The pro-abortion advocates also relied on an utterly false historical argument, claiming that in common law it was a recognized right for woman to terminate a pregnancy prior to quickening. That is completely bogus, and was comprehensively refuted by an excellent amicus brief by John Finnis and Robert George. They also made a patently false argument about the abortion laws of other countries, maintaining that other countries broadly allow abortion up to viability.
Reading the Tea Leaves
There is reason to be somewhat optimistic. It seems clear that three justices (Thomas, Alito and Kavanagh) were leaning towards overruling Roe/Casey and returning the ability to regulate abortion to the states. At least four justices (those three plus the Chief Justice) were inclined to find a way to uphold the Mississippi law, whether or not Roe/Casey were overruled. Justices Barret and Gorsuch were relatively quiet, but it seems likely that they will find a way to uphold the law and overturn Roe/Casey at some way.
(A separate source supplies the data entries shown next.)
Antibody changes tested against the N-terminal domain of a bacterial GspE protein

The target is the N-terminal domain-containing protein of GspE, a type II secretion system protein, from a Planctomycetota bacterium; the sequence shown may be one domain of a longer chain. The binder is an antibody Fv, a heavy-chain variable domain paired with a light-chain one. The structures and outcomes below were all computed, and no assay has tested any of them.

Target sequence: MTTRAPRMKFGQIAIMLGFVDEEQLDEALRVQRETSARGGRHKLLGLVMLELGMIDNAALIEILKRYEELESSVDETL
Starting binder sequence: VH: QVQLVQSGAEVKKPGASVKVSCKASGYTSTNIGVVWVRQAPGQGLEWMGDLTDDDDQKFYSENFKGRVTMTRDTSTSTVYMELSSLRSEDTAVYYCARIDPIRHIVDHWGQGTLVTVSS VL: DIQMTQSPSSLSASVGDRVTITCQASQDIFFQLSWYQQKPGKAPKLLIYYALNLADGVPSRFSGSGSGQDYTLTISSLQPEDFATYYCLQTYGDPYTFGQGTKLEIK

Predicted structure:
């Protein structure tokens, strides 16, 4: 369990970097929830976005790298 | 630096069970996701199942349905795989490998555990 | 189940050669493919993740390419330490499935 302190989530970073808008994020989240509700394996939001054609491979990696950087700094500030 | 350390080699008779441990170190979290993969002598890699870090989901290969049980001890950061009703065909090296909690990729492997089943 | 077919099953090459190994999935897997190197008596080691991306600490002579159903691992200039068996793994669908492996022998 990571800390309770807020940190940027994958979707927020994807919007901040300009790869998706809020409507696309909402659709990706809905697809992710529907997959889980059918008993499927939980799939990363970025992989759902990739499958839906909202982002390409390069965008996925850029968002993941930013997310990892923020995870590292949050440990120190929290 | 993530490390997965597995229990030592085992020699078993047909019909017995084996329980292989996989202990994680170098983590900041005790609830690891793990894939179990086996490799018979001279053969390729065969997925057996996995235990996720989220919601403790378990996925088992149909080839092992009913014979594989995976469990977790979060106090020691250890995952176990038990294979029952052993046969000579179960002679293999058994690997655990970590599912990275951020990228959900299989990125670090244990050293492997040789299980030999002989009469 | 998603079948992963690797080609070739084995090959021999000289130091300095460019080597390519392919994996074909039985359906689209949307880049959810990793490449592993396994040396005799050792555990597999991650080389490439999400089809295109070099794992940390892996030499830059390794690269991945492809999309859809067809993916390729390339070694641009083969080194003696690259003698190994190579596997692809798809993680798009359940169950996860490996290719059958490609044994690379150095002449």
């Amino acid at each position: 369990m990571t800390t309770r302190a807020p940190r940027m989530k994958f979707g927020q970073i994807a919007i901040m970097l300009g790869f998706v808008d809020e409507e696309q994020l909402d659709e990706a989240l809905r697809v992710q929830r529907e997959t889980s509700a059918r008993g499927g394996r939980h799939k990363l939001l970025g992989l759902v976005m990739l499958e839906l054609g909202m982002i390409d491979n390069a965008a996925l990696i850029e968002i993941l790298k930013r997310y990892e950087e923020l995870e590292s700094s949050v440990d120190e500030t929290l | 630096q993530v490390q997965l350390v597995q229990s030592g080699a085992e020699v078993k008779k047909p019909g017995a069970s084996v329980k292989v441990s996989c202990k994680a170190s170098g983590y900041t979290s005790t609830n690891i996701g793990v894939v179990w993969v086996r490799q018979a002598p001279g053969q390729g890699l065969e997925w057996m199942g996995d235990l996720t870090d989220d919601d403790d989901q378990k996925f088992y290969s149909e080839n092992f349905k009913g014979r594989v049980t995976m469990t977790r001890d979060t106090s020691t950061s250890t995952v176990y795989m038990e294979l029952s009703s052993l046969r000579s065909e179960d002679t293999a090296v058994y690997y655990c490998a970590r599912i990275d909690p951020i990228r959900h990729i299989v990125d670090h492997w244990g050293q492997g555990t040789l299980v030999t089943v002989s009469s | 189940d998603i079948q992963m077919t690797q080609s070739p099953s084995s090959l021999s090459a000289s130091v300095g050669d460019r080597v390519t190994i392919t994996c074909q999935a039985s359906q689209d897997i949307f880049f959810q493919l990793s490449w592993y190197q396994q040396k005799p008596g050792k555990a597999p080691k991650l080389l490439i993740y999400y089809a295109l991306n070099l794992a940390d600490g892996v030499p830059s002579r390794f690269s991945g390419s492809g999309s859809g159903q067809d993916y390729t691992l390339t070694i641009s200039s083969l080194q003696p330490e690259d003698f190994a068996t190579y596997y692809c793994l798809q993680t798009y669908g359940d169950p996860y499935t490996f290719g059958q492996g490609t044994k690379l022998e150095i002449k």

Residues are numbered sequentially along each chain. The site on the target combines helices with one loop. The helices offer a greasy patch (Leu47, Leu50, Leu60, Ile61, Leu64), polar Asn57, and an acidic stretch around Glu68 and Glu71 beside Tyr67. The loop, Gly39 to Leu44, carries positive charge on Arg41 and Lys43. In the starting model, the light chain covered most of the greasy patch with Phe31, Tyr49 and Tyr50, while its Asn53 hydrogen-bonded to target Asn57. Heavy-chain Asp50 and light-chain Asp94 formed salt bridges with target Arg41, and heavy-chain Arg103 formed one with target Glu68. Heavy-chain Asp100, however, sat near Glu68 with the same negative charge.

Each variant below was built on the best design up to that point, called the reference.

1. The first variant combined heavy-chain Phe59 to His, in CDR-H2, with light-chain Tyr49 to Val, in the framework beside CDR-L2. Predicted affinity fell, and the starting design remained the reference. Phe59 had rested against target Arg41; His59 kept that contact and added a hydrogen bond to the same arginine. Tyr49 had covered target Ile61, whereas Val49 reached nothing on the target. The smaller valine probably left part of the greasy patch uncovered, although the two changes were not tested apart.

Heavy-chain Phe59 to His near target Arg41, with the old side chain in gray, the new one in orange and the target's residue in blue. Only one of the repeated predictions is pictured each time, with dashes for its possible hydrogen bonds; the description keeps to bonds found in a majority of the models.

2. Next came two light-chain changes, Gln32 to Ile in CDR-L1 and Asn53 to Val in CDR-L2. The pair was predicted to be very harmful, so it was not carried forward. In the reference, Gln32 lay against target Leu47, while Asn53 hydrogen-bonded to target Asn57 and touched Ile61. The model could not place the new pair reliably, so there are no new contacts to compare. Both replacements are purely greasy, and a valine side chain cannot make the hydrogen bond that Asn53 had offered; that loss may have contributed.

That’s the good news. The bad news is that it’s hard to see from the oral argument where a majority of justices will find a common ground for a united decision. The danger is that there will be multiple splits of opinion, which will lead to even further doubt and uncertainty.
Obviously, we need to continue to pray for the Supreme Court, for wisdom and fortitude to do the right thing, and take a step towards giving true justice to unborn children by recognizing their humanity and their right to life and equal protection under the law.